*** Begin section ***

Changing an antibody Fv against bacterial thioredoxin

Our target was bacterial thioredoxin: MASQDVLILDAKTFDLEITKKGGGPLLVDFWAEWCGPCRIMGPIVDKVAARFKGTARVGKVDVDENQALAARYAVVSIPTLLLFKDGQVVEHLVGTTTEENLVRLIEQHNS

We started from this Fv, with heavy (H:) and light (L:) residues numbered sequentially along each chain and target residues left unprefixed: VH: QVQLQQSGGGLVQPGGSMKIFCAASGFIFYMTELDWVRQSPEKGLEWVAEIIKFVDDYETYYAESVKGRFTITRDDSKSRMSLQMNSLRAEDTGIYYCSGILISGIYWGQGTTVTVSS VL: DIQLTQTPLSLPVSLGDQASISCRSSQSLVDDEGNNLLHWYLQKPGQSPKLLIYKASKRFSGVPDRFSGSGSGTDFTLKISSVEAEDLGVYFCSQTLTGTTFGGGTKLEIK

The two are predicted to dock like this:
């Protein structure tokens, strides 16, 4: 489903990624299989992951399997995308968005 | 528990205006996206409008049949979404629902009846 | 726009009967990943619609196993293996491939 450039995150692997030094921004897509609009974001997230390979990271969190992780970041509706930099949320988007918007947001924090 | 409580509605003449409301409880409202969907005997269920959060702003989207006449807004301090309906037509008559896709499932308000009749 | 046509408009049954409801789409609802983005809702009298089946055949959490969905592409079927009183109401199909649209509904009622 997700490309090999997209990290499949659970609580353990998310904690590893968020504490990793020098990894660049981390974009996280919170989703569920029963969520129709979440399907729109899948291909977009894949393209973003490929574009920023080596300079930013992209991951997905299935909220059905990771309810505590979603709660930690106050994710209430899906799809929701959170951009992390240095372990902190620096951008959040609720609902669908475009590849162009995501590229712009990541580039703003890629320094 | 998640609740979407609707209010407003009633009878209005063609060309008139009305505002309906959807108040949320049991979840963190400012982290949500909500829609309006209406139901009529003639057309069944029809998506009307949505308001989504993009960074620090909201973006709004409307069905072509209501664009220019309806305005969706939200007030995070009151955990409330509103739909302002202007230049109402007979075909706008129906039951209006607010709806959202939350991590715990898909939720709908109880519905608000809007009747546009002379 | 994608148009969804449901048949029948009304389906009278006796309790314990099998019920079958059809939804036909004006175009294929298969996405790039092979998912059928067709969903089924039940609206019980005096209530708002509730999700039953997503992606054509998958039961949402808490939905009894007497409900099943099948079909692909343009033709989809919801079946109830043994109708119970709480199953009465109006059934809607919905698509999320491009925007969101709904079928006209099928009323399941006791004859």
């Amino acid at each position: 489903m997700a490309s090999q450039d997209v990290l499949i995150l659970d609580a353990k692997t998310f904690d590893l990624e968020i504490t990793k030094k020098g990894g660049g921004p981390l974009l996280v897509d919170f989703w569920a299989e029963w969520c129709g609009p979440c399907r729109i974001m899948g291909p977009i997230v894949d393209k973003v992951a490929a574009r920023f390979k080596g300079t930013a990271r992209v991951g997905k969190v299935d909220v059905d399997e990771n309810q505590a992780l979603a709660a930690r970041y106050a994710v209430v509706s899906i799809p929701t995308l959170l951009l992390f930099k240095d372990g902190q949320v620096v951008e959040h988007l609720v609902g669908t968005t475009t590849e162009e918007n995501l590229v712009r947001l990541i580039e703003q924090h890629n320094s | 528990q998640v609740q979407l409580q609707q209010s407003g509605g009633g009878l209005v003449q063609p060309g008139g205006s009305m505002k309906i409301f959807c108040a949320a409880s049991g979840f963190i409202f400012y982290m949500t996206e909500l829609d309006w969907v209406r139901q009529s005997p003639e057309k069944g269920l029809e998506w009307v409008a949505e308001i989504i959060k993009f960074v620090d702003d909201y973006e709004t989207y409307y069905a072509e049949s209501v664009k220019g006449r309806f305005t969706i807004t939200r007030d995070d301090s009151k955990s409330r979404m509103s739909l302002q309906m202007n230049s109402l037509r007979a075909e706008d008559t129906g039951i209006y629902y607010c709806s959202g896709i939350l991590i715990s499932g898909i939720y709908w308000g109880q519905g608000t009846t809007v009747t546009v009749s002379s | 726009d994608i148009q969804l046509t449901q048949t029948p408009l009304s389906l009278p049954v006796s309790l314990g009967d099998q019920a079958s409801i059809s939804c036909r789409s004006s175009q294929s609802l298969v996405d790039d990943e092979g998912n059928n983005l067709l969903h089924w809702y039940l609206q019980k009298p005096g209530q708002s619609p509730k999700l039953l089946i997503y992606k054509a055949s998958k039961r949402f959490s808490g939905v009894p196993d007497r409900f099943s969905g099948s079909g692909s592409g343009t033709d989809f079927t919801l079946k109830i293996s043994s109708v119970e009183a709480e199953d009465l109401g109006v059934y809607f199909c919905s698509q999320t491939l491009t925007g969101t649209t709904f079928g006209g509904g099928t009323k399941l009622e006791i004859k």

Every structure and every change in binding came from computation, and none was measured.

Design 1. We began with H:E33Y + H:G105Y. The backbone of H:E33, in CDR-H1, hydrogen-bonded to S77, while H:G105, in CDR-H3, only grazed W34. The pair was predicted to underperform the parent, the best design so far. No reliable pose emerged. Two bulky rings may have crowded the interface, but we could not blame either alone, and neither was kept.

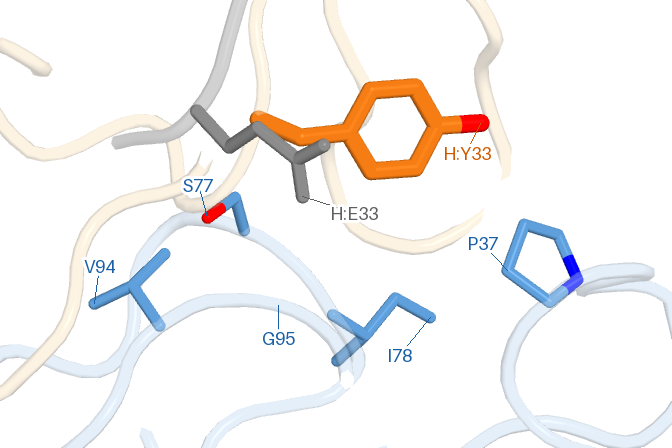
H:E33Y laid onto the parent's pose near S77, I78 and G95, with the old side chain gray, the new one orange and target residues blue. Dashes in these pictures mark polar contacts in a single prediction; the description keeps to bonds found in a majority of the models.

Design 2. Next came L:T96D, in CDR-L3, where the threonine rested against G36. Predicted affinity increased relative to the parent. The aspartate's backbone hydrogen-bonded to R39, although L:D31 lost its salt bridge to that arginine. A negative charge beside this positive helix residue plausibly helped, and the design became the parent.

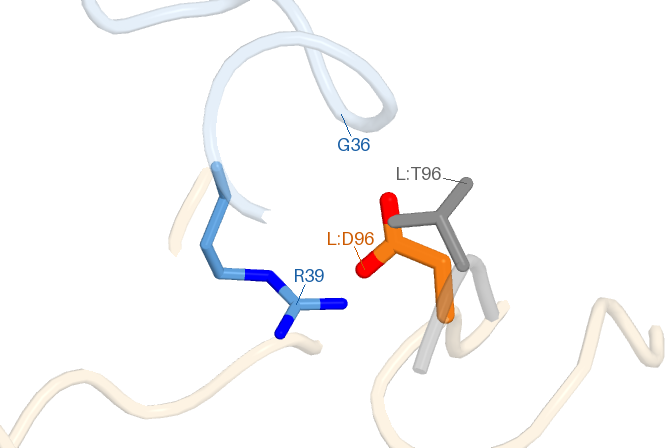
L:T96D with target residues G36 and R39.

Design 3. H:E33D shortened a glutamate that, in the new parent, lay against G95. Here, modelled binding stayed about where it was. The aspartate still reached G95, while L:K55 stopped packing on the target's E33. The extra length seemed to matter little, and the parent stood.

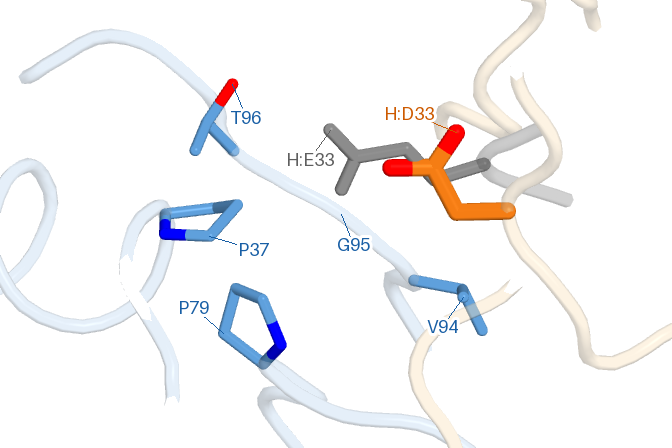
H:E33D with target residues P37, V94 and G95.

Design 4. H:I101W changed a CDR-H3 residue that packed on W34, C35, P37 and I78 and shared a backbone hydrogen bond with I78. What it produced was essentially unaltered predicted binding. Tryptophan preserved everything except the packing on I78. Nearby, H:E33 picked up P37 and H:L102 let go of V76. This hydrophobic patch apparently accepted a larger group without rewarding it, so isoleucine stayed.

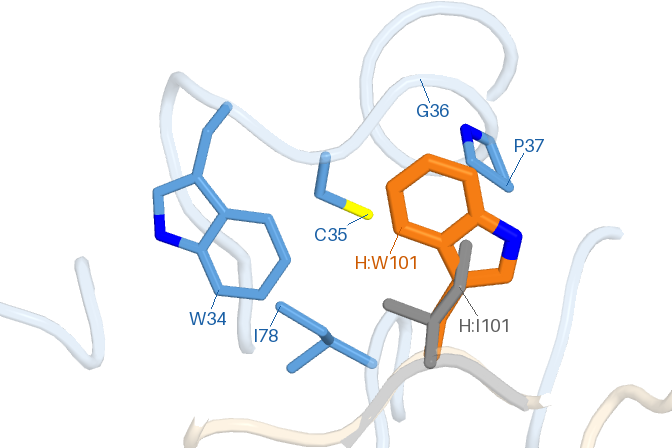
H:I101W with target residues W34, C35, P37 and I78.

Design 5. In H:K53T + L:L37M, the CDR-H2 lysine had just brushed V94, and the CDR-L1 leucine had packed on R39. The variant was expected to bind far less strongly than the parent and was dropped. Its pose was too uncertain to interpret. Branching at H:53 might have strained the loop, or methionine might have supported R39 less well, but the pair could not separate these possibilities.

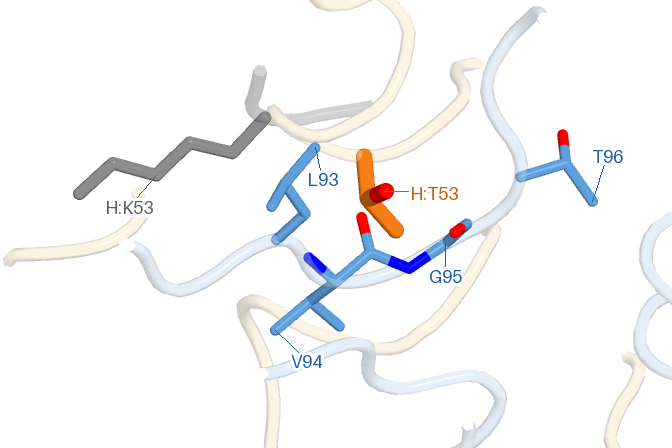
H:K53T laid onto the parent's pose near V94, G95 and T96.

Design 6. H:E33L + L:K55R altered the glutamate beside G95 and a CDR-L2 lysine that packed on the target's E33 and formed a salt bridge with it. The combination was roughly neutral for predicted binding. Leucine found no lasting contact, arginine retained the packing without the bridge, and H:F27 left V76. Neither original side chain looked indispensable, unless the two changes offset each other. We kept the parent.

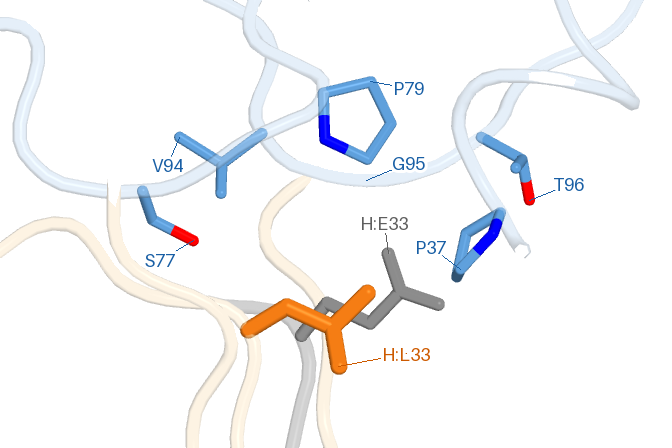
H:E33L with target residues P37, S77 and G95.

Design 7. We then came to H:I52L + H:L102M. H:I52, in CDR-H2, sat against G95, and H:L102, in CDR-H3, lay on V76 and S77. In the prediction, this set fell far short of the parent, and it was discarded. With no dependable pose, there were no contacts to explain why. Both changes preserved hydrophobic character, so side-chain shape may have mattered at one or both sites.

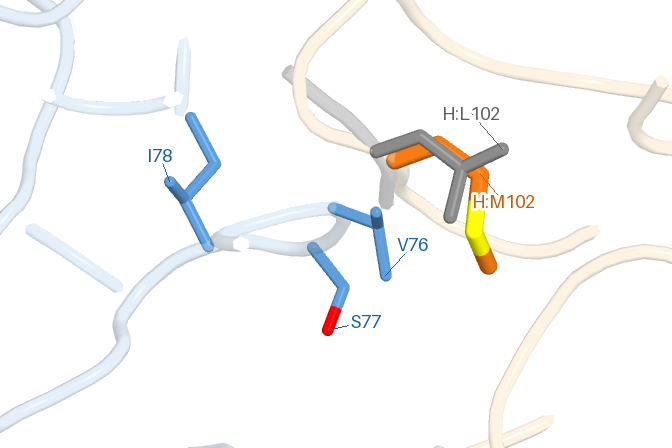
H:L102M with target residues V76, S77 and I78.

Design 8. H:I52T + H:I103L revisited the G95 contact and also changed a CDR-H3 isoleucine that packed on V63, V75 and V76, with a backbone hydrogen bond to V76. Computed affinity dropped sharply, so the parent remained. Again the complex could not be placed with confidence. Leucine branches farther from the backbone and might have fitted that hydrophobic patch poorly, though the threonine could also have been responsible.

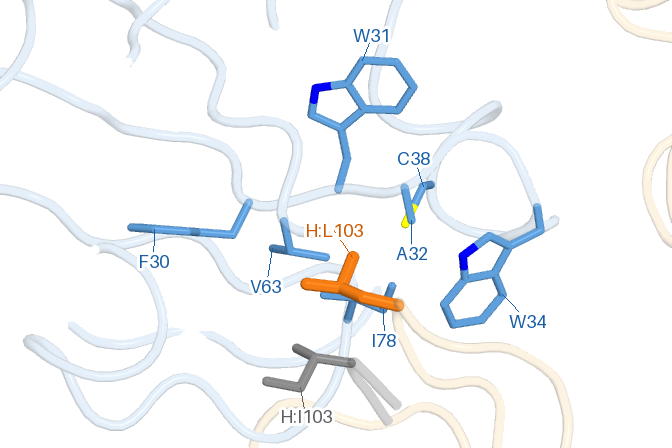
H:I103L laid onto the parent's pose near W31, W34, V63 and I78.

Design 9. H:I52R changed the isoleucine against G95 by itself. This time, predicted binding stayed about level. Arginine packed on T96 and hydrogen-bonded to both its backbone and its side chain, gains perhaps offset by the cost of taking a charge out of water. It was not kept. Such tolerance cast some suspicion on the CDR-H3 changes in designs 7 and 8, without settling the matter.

*** End section ***

**Assignment:** Report every line of the entries that carries the word "beside".

**Solution to this problem:**
Design 2. Next came L:T96D, in CDR-L3, where the threonine rested against G36. Predicted affinity increased relative to the parent. The aspartate's backbone hydrogen-bonded to R39, although L:D31 lost its salt bridge to that arginine. A negative charge beside this positive helix residue plausibly helped, and the design became the parent.
Design 6. H:E33L + L:K55R altered the glutamate beside G95 and a CDR-L2 lysine that packed on the target's E33 and formed a salt bridge with it. The combination was roughly neutral for predicted binding. Leucine found no lasting contact, arginine retained the packing without the bridge, and H:F27 left V76. Neither original side chain looked indispensable, unless the two changes offset each other. We kept the parent.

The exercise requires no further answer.